(Source records)
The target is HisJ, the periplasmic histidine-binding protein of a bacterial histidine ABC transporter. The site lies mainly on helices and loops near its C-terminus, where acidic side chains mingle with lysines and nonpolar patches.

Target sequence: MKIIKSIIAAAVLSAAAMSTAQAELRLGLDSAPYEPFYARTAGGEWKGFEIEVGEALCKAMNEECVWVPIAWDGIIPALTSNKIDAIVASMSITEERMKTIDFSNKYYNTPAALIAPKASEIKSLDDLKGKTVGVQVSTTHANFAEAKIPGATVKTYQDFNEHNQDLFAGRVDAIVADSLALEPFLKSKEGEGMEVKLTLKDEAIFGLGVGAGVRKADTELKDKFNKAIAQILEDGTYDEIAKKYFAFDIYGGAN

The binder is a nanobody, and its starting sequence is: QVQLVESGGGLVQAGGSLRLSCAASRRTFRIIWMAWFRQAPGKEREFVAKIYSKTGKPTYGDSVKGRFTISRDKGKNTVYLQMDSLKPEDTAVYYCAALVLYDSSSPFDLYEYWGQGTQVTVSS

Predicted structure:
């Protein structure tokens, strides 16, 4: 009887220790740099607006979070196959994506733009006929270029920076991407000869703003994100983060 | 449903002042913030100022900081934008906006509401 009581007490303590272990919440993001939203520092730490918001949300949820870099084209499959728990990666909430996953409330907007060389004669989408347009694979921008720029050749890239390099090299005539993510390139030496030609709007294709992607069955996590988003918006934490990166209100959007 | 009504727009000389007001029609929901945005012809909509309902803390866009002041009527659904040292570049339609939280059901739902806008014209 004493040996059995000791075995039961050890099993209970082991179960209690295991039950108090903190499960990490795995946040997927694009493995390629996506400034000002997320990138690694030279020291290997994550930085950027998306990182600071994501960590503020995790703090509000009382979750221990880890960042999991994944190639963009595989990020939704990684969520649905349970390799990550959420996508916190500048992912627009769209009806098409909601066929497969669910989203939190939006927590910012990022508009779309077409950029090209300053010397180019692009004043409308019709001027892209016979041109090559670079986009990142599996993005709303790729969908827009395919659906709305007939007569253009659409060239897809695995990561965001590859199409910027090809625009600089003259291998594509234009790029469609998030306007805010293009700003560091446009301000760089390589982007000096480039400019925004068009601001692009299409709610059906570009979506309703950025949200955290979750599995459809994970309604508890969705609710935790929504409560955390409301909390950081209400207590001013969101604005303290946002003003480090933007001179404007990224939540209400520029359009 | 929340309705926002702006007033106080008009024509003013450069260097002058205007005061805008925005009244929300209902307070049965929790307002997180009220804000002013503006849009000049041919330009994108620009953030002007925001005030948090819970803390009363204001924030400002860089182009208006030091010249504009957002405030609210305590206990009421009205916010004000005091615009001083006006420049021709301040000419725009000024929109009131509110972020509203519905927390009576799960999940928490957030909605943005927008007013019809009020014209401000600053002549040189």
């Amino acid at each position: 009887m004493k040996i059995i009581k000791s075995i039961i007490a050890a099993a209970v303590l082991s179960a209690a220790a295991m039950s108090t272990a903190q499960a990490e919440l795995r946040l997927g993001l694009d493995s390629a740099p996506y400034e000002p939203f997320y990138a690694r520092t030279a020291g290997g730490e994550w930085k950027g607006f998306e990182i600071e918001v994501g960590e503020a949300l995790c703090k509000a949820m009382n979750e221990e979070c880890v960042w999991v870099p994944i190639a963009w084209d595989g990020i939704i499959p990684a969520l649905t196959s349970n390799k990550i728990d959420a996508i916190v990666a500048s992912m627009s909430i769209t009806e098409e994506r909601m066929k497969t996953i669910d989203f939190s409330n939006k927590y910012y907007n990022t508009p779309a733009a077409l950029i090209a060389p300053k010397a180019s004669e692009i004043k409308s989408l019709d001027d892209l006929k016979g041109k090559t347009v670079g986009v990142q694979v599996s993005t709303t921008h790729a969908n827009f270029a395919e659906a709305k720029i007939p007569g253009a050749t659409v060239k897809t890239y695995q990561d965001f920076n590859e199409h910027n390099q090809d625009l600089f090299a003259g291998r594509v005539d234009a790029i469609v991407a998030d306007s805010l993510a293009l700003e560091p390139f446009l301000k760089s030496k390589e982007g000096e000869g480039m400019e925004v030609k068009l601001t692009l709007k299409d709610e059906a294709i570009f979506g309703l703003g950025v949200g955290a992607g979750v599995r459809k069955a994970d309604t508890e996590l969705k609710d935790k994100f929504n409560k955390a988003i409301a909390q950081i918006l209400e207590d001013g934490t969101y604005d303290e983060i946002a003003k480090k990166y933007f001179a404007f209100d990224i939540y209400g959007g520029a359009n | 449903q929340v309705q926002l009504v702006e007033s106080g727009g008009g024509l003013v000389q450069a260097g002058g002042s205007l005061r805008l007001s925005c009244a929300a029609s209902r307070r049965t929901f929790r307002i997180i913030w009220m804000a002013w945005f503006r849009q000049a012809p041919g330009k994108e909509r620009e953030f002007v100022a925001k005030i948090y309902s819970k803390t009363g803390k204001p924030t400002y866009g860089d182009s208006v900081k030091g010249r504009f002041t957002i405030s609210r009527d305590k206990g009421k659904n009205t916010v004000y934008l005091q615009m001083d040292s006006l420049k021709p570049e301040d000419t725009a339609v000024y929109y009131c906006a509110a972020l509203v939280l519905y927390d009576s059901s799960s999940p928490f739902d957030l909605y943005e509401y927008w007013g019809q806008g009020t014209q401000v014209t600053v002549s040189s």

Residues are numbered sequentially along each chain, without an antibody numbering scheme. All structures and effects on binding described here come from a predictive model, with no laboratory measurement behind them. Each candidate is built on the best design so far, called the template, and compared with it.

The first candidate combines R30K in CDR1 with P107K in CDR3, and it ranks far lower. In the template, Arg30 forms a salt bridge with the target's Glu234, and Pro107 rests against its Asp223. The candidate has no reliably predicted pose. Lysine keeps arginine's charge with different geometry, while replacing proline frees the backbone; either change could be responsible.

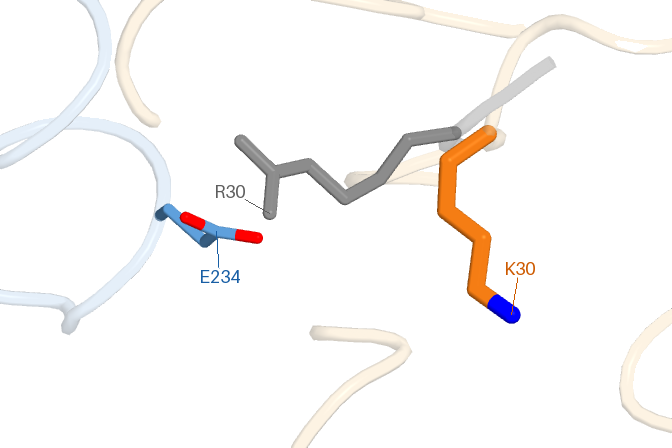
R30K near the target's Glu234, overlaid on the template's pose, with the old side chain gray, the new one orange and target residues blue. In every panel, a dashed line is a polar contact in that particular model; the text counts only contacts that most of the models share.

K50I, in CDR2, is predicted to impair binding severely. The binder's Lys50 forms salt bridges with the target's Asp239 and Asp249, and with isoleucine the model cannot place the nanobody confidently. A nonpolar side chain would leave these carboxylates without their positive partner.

* [WHAT YOU SHOULD DO]:
Say only how many lines above contain "side", with no other words.

* [ANSWER BELOW]:
3